--- BRIEF ---
Return all lines of the data in which the string "lies" occurs.

(GIVEN RECORDS)

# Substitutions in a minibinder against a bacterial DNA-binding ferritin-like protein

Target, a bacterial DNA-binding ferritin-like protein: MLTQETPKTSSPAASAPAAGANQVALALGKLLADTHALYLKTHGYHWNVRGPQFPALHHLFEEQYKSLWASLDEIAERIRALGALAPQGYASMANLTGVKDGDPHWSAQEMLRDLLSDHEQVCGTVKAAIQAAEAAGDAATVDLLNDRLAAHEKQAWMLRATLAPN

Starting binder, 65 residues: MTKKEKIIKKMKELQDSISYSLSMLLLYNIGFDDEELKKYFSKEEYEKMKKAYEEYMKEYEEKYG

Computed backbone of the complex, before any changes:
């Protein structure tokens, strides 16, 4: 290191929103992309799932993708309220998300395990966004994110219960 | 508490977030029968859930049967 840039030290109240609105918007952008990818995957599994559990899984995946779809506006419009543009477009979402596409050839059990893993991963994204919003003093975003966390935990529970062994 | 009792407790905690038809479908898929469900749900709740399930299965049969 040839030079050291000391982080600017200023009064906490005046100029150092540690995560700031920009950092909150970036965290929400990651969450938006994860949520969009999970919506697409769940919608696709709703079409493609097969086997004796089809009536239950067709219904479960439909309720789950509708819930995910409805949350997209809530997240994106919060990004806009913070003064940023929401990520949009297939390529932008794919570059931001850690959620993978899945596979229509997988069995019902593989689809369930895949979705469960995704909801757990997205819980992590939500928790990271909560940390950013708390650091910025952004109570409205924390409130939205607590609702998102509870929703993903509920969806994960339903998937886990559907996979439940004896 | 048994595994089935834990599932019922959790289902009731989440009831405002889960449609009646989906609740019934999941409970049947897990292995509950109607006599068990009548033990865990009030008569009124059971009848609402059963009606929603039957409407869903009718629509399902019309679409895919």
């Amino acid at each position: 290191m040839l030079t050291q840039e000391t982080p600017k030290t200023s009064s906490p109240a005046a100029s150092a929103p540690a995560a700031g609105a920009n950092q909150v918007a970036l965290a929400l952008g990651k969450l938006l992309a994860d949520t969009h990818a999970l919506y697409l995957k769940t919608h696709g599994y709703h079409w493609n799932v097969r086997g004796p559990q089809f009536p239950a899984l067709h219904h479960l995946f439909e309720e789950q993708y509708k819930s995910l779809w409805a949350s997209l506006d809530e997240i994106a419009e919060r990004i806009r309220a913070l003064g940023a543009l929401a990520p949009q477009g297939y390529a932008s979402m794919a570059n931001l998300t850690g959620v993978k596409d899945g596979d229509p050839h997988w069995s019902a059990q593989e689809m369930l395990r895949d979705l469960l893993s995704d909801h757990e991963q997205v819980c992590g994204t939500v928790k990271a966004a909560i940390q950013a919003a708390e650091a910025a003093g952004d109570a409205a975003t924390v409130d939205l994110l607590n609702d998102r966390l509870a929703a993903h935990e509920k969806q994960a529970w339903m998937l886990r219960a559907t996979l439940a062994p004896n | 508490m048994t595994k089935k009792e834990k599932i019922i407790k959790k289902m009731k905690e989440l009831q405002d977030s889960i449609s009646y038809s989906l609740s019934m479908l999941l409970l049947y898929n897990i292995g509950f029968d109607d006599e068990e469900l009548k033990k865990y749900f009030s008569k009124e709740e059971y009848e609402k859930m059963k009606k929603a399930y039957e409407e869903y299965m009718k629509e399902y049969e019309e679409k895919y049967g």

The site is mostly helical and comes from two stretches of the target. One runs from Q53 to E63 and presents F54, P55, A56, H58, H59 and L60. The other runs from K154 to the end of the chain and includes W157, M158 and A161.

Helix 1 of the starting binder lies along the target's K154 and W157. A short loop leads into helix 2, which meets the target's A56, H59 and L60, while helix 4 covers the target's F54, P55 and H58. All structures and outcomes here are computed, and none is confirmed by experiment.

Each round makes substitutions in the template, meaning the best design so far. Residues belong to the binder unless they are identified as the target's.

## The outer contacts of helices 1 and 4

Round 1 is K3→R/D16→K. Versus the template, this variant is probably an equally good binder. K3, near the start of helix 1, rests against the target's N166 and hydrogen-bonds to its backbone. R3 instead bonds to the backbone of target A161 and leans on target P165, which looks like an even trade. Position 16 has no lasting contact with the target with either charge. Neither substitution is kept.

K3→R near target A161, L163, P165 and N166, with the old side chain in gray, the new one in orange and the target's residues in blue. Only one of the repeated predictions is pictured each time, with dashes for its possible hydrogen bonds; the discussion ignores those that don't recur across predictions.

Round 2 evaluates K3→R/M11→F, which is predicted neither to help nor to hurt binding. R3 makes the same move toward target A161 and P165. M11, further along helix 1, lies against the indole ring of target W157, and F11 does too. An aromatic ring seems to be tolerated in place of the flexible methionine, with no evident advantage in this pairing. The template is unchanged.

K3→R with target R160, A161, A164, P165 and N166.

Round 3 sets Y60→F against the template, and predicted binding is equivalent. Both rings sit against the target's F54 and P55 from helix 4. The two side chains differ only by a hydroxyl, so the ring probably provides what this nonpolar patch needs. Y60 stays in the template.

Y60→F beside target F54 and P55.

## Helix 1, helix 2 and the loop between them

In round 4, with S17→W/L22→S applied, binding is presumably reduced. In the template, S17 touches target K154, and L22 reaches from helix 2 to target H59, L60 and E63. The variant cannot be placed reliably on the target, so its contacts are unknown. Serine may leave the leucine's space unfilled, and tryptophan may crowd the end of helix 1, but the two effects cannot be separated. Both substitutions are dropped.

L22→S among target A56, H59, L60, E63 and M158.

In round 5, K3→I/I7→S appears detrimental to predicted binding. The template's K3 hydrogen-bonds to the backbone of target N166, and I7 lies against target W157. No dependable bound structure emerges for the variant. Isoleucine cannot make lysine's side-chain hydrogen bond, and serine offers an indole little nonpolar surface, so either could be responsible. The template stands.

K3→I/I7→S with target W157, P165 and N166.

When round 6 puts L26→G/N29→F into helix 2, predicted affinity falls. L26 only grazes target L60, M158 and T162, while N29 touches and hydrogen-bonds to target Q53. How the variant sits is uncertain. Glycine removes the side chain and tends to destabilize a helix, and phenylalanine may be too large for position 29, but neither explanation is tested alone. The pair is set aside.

(End GIVEN RECORDS)

--- WRITTEN ANSWER ---
Helix 1 of the starting binder lies along the target's K154 and W157. A short loop leads into helix 2, which meets the target's A56, H59 and L60, while helix 4 covers the target's F54, P55 and H58. All structures and outcomes here are computed, and none is confirmed by experiment.
Round 2 evaluates K3→R/M11→F, which is predicted neither to help nor to hurt binding. R3 makes the same move toward target A161 and P165. M11, further along helix 1, lies against the indole ring of target W157, and F11 does too. An aromatic ring seems to be tolerated in place of the flexible methionine, with no evident advantage in this pairing. The template is unchanged.
In round 5, K3→I/I7→S appears detrimental to predicted binding. The template's K3 hydrogen-bonds to the backbone of target N166, and I7 lies against target W157. No dependable bound structure emerges for the variant. Isoleucine cannot make lysine's side-chain hydrogen bond, and serine offers an indole little nonpolar surface, so either could be responsible. The template stands.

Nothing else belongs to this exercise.